As consumer appetite for greater insight into food authenticity grows, manufacturers need to ensure they are prepared so they can offer full transparency and traceability. The good news is that we are already seeing more evidence of processors trying to gain a deeper understanding of their supply chain and how data and AI can be used to provide actionable insight for more informed decisions.
As an industry, the quantity of product data individual companies generate is staggering. The challenge is how data from both internal and external sources can be combined in an efficient manner to create a true picture of the most significant risks to product integrity.
This is where the application of AI – underpinned by a sound risk taxonomy – comes to the fore, helping to identify the focus of risk mitigation efforts and intervention.

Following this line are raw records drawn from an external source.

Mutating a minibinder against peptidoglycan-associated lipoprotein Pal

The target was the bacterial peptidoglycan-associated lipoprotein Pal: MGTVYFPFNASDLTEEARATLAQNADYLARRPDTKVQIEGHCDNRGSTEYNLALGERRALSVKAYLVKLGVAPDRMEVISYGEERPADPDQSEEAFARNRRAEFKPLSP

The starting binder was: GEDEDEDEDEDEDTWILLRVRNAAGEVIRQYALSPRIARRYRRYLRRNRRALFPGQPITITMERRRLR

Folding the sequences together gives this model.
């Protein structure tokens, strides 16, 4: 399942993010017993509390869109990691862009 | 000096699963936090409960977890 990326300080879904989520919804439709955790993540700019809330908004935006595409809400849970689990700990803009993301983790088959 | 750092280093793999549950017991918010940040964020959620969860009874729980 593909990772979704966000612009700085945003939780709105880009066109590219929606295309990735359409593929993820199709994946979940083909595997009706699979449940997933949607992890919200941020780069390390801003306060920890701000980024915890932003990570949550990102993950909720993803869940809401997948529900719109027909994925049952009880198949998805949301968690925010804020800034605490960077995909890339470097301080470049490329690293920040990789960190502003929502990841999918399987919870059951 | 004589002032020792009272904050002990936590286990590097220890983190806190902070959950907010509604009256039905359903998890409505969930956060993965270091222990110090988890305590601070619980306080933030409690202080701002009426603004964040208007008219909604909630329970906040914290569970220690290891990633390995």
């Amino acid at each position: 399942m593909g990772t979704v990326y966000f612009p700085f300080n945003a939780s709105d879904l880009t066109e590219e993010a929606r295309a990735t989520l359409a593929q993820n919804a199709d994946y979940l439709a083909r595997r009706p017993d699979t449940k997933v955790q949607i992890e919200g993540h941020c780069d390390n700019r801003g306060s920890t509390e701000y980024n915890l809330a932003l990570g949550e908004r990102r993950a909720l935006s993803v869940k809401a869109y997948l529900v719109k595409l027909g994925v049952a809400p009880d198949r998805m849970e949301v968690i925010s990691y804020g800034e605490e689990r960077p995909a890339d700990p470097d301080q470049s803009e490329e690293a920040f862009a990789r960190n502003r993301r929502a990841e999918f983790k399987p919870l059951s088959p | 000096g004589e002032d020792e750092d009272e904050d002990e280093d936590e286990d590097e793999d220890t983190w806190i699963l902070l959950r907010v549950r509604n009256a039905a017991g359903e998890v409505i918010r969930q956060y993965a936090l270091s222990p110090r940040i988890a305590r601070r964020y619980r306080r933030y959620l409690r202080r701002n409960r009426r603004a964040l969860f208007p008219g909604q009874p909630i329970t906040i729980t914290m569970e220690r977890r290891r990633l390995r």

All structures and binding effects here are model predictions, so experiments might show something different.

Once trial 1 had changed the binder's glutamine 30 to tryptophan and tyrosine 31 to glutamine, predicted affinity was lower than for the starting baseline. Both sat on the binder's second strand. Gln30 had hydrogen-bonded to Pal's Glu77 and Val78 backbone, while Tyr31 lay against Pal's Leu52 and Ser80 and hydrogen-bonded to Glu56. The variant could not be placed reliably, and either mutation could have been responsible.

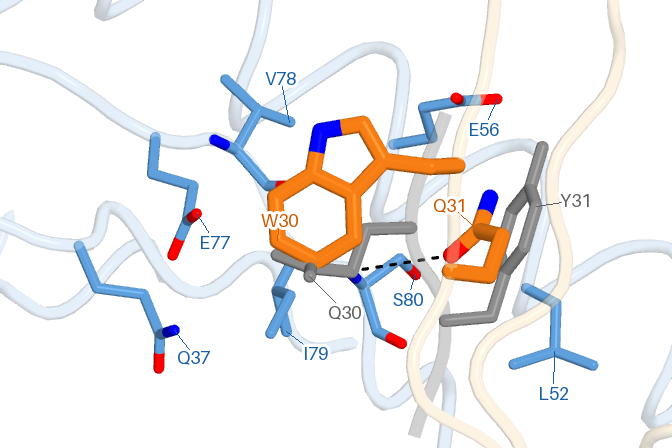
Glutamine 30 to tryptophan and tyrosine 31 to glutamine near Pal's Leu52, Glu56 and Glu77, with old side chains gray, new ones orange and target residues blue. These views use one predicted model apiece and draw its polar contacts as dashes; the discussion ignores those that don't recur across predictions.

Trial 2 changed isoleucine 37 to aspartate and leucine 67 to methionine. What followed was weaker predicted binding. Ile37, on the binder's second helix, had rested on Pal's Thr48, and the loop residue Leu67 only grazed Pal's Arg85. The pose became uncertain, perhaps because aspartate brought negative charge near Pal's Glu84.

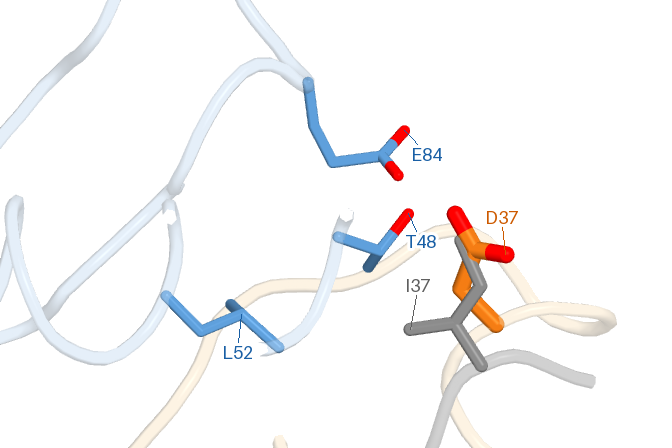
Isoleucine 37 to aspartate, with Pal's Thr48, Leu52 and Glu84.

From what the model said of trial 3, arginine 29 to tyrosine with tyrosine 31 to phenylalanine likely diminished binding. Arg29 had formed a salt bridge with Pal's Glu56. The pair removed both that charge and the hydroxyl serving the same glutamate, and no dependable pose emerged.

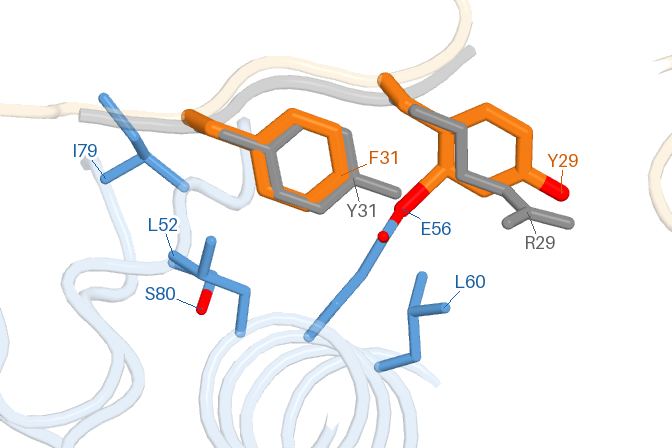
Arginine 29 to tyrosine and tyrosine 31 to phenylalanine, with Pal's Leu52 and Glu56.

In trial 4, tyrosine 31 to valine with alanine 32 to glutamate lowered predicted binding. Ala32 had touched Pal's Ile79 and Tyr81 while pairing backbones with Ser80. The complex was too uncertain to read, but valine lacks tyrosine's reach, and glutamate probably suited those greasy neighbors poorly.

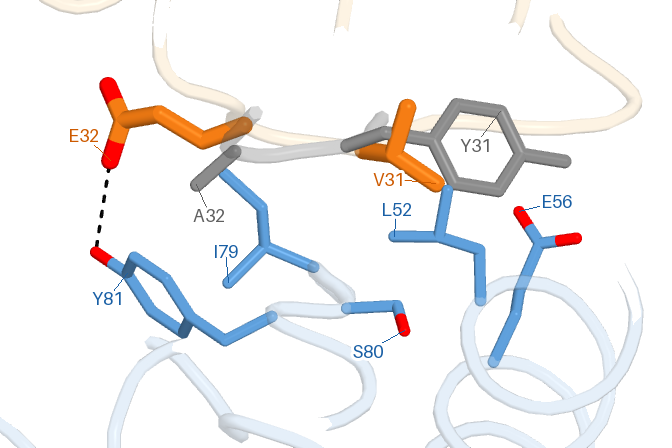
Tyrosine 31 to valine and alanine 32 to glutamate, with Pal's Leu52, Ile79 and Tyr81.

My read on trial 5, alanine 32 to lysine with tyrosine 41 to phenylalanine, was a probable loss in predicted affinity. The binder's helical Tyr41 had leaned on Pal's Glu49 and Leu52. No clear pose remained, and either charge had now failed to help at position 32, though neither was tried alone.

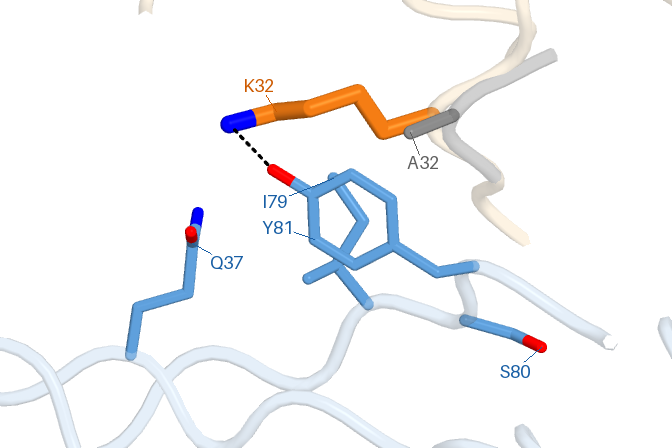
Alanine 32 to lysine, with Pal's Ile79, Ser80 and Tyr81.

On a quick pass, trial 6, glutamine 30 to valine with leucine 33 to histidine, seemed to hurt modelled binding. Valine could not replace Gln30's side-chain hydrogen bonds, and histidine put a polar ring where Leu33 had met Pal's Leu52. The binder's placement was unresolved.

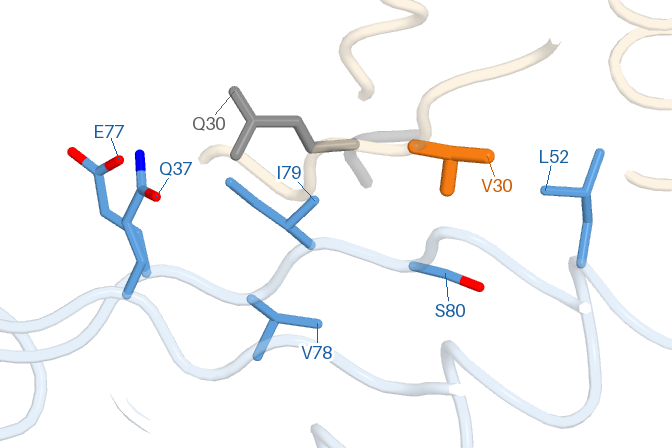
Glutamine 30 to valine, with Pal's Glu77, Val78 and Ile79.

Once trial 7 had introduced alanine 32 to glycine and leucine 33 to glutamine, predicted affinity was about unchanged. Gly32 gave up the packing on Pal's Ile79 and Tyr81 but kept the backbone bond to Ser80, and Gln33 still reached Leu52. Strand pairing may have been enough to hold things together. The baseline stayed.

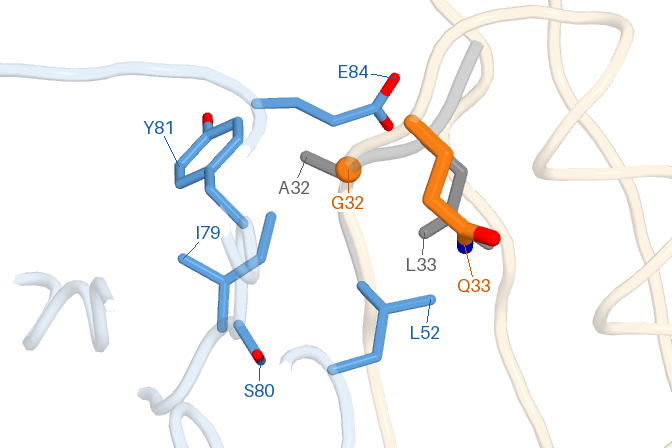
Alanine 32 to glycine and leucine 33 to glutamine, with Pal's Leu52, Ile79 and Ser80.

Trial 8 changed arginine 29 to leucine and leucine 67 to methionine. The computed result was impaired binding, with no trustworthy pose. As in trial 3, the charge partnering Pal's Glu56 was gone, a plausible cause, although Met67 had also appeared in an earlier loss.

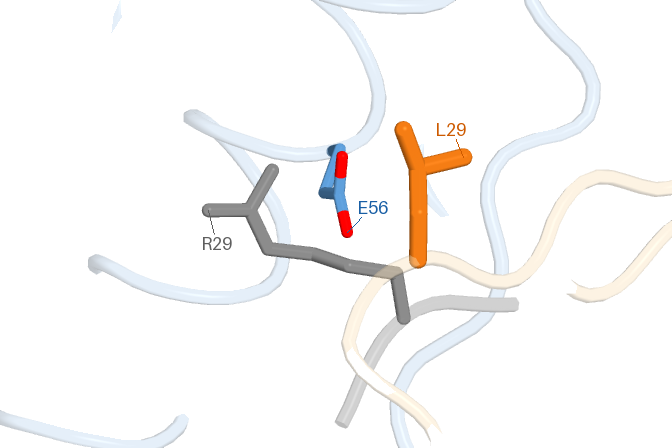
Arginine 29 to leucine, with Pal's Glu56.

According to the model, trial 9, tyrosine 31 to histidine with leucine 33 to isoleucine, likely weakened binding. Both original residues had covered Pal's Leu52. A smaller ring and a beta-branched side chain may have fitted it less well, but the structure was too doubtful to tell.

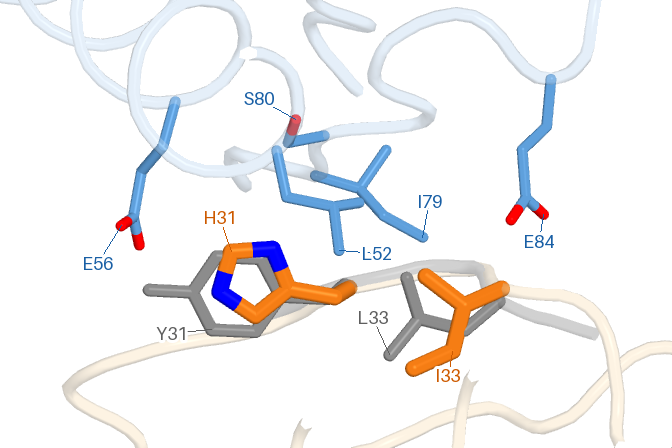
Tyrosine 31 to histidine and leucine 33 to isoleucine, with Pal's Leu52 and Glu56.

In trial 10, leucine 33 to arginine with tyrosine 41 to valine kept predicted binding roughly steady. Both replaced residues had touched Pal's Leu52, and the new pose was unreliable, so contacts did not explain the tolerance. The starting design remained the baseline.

Whilst use of AI for greater insight into shopper habits and new product development is fairly common, it is still relatively new for most food companies when establishing transparency to mitigate product risk.
It is becoming more common that companies utilise data from product recalls, as well as their own product failure and supply network audits, to give them an edge when it comes to preventing risk.
However, transparency of critical supply risks using a company’s own data has its limits. A collaborative approach among industry stakeholders is a necessity, yet, there is some hesitance to open trusted networks with the supply chain. Some companies are reluctant to share data and information between businesses, but complete transparency cannot be obtained without trust being built.